Mar 16, 2017 Newsdesk Latest News, Philippines, Top of the deck  
A group of potential investors in a US$1.4-billion casino project on the Philippine holiday island of Cebu (pictured) has dropped out because of “perceived political risks and other issues in the country,” said a letter filed with the Philippine Stock Exchange on Wednesday.
The document added that while a land deal for Cebu had not been concluded, the project’s co-ordinator was still hopeful of finding backers for the concept, and was now also looking at acquiring land in other places including the country’s capital Manila, although this would likely mean higher costs.
The letter was in response to a request made by the bourse to Calata Corp, a listed agricultural products firm which had been announced – in August 2016 – as an investor in the land portion of the scheme. The exchange was seeking an update on progress regarding statements Calata had made last year about the project, including mention of a possible mid-2020 completion date.
Calata had also previously stated that a partnership with entities called Sino-America Gaming Investment Group LLC and Macau Resources Group Ltd (MRG) would seek to establish a real estate investment trust (REIT) for the project, a venture to be called Mactan Leisure City.
The reply to the exchange was from Michael Foxman, chief executive of RiskWise Global Capital Group LLC. Calata said in a covering letter to the bourse that RiskWise was arranging the “real estate development, project planning, financing, construction and ongoing activities” for land held by Calata’s unit, Calata Land Inc.
Mr Foxman’s letter, dated March 13, stated: “We have been working with a particular group of foreign investors for the past 12 months to close this deal. However, due to their perceived political risks and other issues in the country, they have decided to retract their commitment to proceed.”
‘Beyond our control’
The document further stated: “As with many foreign companies who had been working feverishly to undertake projects in the Philippines during 2016, we have experienced investor backlash as a result of political and social issues. These issues now having settled down, will enable us to renavigate foreign investor sentiment with the view that we can conclude our business aspirations, as initially planned, however, late.”
No details were provided on the mentioned “political and social issues”.
The letter did state: “These underlying issues were beyond the control or influence of Calata, Sino[-America], [and] MRG. We would like to report however that we are now working diligently to create a commitment with another group that wishes to participate in this US$1.4-billion project.”
The inquiry from the disclosure office had also requested information about whether there was progress on a land deal for the project, which had originally been expected by September 2016.
Mr Foxman wrote: “Unfortunately, due to external factors, these timelines [could not]… be met. We feel we are about nine months behind schedule. However, we must note that our intentions with Calata are not limited to only one project site and that we continue to work with Calata and land owners to secure other sites.”

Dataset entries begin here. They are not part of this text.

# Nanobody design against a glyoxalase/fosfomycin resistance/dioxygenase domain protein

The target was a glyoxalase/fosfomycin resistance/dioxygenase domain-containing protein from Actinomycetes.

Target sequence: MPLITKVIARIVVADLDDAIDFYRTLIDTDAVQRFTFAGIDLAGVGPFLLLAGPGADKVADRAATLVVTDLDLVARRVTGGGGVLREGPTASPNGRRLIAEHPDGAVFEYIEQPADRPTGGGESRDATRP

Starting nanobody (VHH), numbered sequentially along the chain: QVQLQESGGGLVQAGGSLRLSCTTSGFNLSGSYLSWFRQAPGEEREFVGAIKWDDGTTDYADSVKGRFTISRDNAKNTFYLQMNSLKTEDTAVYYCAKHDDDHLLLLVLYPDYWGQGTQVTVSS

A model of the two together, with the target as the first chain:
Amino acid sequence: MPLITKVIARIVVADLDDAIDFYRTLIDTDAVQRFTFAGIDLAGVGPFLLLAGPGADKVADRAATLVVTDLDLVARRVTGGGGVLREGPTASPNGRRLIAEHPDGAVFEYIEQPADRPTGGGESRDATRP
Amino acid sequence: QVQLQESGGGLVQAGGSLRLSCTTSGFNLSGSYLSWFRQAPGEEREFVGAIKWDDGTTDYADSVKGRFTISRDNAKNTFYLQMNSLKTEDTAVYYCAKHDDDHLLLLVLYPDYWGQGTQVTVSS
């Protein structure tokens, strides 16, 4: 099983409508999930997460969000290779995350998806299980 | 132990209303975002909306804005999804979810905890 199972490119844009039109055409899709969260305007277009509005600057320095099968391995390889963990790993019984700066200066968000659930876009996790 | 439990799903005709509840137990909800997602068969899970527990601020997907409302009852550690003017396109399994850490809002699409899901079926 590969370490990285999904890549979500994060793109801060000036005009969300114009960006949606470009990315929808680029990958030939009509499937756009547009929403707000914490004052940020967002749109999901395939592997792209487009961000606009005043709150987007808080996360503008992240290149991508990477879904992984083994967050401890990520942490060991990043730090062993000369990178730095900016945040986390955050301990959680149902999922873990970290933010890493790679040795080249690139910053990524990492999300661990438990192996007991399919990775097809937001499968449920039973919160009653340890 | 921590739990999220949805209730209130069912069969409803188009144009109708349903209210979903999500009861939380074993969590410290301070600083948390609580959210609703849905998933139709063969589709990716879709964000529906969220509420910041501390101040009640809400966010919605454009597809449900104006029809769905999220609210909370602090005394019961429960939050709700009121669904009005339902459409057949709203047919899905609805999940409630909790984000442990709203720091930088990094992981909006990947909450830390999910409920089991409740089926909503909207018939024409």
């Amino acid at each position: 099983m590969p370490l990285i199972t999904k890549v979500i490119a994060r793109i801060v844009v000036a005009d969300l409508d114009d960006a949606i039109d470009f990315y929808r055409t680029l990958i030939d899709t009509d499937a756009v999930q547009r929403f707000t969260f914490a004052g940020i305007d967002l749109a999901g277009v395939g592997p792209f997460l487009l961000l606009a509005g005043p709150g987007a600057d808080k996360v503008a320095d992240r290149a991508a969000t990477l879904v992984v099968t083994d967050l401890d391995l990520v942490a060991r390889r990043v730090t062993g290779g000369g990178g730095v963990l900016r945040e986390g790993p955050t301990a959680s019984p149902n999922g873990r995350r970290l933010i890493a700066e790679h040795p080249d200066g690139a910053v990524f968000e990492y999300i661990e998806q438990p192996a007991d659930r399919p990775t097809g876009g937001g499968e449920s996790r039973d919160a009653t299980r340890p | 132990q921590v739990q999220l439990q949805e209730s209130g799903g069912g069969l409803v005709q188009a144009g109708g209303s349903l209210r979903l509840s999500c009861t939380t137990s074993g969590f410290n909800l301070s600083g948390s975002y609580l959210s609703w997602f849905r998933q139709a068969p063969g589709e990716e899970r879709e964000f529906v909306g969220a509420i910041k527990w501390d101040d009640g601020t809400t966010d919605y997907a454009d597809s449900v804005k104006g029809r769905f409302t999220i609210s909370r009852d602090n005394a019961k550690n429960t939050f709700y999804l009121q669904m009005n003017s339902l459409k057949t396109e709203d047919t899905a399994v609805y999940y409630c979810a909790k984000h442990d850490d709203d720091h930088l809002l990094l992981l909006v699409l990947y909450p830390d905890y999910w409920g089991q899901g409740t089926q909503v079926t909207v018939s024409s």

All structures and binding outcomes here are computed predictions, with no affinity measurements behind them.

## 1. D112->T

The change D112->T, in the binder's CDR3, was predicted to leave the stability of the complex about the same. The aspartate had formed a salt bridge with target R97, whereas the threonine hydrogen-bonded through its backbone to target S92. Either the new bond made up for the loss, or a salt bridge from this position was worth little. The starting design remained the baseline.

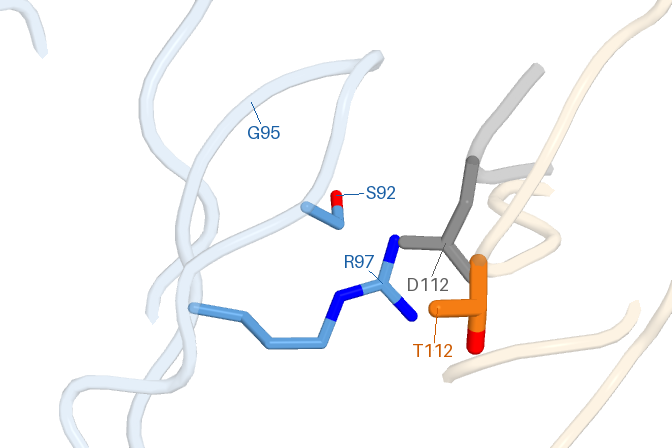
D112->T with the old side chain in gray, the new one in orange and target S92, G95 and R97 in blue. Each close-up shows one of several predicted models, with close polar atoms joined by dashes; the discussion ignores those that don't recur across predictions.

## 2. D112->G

The exchange’s inquiry also asked about the infusion of funds for the project. Previous announcements had referred to that starting in “the third week of September 2016 [to] be completed by January 2017”.
Mr Foxman’s letter stated: “We anticipate that our financial commitment into Calata will be achieved in accordance with our revised schedule and with this said, we anticipate formalising agreements with our new investment partner by May-June 2017…”
“We are currently working on securing several sites in Manila and other areas and these too will be incorporated into the our transaction. The nature of these acquisitions will cause a different commitment sum to Calata, however this is contemplated to be more than the originally proposed sum. This business activity is still ongoing and a definitive quantum is not yet available,” added Mr Foxman’s letter.